For a broader look at what separates good equipment from budget options, the best aquarium equipment roundup covers filters, heaters, and lighting in comparative detail.
Supplies by Tank Type
Community Freshwater Tank (20 to 55 gallons)
The standard community setup with tetras, danios, rasboras, and similar fish needs a reliable HOB filter, a quality heater, dechlorinator, and a test kit. Budget around $150 to $200 for quality equipment in this size range.
Planted Tank
Add to the community list: a specialized planted substrate (Fluval Stratum, ADA Amazonia, or Seachem Flourite), liquid fertilizers, and upgraded lighting with a PAR rating appropriate for plants (the Fluval Plant 3.0 or Finnex Planted+ for most setups).
Betta Tank (5 to 10 gallons)
Bettas need a heater, gentle filtration (a sponge filter or low-flow HOB), a lid (bettas jump), and a few hiding places. Don't put a betta in an unheated 1-gallon bowl; they need 76 to 80 degrees F consistently.
Saltwater/Reef Tank
Saltwater tanks add a protein skimmer, a hydrometer or refractometer for salinity measurement, reef-safe rock and substrate, and potentially a sump with a return pump. The equipment budget for a 40-gallon reef setup is typically $400 to $800 just for the filtration and circulation equipment.
Check the top aquarium equipment guide for curated recommendations across these different tank categories.
FAQ
What's the minimum equipment I need to start a 20-gallon freshwater tank? Filter (AquaClear 30 or similar), heater (Eheim Jager 75W), dechlorinator (Seachem Prime), test kit (API Master Kit), gravel vacuum, algae scraper, and a lid. That's the functional minimum. Lighting for a fish-only tank can be a basic LED hood from Aqueon or Marineland at under $30.
Is expensive aquarium equipment worth the price? For filtration and heating, quality equipment from established brands significantly reduces failure rates and livestock loss. For decorations and substrate, there's very little quality difference between a $30 bag of gravel and a $12 bag of similar substrate. Spend on equipment; save on aesthetics.
How often should I replace filter media? Biological media (ceramic rings, bio balls, sponge) should rarely be replaced. Rinsing it in old tank water every 2 to 4 weeks is sufficient. Carbon cartridges should be replaced every 3 to 4 weeks or when a smell develops. Mechanical foam pads get rinsed monthly and replaced every 3 to 6 months when they no longer hold their shape.
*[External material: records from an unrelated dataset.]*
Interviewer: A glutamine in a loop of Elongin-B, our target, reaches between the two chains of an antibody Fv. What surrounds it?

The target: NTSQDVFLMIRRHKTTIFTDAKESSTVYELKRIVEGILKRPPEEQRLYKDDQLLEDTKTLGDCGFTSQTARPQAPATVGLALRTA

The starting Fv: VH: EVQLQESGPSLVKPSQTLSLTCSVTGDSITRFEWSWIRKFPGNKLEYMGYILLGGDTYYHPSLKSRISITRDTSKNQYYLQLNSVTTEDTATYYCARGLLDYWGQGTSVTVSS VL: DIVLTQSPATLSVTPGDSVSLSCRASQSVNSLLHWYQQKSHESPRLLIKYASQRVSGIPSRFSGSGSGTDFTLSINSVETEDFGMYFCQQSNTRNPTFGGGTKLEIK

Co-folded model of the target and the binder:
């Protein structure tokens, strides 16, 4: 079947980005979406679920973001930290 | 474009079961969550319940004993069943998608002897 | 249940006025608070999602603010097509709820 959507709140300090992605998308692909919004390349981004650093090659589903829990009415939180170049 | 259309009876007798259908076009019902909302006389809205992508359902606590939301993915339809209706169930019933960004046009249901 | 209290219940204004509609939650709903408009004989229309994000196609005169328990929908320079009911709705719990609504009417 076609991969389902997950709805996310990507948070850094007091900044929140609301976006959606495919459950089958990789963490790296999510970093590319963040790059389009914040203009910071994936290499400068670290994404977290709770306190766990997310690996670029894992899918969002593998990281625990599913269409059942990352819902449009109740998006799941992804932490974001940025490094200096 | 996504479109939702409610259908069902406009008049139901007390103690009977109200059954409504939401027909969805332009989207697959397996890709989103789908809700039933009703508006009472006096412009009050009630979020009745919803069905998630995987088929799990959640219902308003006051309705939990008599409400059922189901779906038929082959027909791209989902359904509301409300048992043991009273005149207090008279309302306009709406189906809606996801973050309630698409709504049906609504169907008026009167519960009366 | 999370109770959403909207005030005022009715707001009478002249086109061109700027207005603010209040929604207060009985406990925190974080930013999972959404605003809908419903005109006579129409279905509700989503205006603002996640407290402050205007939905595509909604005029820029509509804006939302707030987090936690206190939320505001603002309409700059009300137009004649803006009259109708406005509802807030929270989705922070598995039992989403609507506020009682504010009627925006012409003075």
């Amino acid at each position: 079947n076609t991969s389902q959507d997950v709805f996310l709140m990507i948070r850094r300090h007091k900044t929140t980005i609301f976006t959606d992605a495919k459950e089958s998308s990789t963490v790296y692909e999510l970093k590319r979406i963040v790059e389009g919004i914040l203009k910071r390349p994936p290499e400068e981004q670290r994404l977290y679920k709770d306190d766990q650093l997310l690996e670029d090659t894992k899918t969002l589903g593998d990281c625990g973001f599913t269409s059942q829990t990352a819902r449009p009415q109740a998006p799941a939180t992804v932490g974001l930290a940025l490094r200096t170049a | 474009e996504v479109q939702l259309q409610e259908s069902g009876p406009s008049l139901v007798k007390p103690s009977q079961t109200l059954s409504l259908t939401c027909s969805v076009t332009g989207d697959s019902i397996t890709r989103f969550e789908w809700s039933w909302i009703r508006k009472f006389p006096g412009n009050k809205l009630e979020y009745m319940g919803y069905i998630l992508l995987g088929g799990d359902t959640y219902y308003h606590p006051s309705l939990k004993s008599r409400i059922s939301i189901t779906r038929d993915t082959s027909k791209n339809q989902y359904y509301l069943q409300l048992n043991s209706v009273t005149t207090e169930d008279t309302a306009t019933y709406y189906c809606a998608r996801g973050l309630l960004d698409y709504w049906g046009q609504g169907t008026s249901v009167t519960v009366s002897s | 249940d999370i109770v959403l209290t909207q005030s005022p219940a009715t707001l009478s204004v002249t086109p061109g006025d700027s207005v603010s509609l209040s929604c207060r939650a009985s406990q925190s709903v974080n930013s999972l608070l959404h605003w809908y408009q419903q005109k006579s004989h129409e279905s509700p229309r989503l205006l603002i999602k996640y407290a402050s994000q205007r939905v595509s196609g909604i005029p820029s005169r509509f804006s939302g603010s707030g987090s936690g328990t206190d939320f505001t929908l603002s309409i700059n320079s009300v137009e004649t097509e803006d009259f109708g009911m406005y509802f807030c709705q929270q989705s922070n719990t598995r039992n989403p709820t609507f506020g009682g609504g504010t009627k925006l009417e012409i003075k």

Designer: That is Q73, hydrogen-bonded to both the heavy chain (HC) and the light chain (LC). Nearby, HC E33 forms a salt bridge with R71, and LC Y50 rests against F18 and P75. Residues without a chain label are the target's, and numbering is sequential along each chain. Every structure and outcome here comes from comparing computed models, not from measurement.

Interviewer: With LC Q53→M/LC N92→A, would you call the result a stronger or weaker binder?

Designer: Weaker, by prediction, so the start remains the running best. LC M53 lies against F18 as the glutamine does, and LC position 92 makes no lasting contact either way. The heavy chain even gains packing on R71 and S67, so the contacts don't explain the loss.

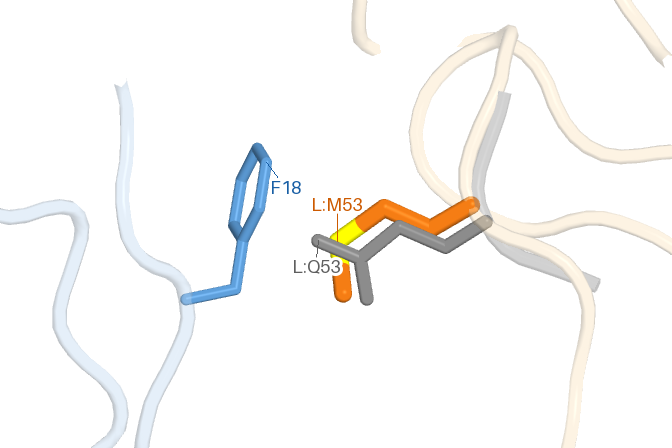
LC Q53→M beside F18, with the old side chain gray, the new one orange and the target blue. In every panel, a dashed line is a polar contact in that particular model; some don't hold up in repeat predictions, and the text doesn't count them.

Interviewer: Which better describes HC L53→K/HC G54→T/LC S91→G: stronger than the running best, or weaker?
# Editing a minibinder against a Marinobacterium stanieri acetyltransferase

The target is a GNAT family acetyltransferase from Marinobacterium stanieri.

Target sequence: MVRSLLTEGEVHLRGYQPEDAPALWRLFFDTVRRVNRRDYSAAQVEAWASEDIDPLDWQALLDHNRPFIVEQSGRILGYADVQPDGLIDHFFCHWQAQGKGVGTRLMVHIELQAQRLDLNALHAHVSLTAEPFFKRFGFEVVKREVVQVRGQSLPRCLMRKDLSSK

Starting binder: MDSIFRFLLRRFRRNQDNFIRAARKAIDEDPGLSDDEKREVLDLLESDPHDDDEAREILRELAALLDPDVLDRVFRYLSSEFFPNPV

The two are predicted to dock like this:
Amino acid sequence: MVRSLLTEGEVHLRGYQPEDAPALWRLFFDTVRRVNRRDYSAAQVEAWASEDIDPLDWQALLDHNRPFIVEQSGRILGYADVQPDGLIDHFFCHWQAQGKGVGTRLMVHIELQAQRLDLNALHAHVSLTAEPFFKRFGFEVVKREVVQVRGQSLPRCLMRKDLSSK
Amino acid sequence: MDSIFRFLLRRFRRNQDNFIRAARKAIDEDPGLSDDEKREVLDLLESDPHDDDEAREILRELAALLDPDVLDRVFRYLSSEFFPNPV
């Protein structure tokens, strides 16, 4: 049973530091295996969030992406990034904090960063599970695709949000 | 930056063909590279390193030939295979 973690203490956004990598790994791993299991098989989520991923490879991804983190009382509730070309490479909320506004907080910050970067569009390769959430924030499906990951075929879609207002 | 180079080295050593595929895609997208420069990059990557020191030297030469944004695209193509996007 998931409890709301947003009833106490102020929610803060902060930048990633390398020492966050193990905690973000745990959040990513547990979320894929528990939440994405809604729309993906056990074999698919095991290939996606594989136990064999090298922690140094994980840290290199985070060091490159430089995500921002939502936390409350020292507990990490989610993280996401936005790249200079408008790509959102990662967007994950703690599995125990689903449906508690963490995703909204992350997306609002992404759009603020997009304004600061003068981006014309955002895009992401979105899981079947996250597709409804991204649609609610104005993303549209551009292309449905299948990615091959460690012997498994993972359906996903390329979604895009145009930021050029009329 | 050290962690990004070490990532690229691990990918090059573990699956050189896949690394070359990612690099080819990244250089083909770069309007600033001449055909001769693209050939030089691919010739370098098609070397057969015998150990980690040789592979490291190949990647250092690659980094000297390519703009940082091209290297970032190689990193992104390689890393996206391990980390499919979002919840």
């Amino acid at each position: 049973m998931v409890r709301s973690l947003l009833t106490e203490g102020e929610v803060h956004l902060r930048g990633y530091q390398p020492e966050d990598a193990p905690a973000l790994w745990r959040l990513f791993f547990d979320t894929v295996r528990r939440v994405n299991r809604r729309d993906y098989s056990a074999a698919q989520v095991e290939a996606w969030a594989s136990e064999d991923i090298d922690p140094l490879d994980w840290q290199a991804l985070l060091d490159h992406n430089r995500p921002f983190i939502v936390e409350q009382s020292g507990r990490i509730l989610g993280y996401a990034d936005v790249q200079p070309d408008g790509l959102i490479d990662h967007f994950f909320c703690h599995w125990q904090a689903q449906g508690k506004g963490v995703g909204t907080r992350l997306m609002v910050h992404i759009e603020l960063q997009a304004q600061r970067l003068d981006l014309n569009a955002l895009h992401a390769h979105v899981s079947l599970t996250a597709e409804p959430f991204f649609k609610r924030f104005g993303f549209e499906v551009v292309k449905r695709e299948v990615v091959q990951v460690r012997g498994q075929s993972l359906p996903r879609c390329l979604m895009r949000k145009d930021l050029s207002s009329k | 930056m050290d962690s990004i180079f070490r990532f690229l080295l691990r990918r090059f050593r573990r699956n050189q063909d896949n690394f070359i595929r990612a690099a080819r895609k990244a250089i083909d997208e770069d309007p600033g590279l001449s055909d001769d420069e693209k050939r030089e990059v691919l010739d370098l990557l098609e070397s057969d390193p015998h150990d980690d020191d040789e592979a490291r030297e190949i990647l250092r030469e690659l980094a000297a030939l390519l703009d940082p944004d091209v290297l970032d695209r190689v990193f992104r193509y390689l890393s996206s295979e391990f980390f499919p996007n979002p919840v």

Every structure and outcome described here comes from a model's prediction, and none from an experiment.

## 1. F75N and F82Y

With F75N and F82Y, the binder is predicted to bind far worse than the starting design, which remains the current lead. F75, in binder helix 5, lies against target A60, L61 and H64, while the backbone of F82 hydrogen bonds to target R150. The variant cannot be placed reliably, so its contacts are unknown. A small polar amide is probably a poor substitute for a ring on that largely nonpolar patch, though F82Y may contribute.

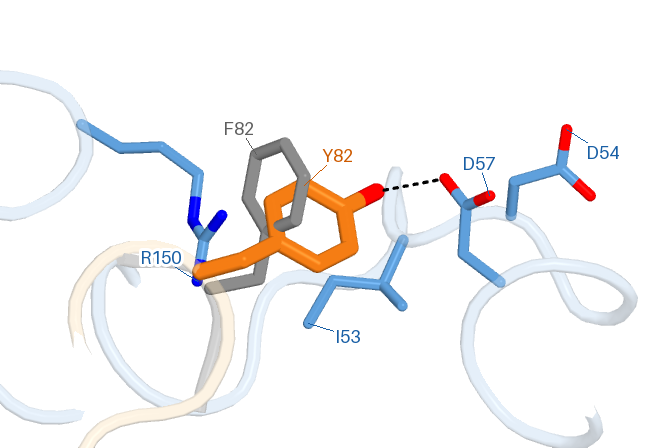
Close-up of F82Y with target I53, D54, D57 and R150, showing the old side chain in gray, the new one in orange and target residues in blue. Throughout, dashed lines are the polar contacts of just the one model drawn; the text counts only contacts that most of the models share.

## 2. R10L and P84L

Can I use one filter for two tanks? No. Each tank needs its own dedicated filter sized appropriately for that tank's volume and bioload. Splitting a filter's output between two tanks compromises both and makes maintenance significantly more complex.
Key Takeaways
For any aquarium, the non-negotiable supplies are a properly sized filter, a reliable heater for tropical fish, a dechlorinator, and a liquid test kit. Beyond those four, the supplies you add depend on your tank type and fish. Seachem Prime, the API Master Test Kit, and the AquaClear filter series consistently earn the top recommendations from experienced hobbyists, and for good reason. Start with quality on filtration and heating, and you'll avoid the most common causes of fish loss for new tank owners.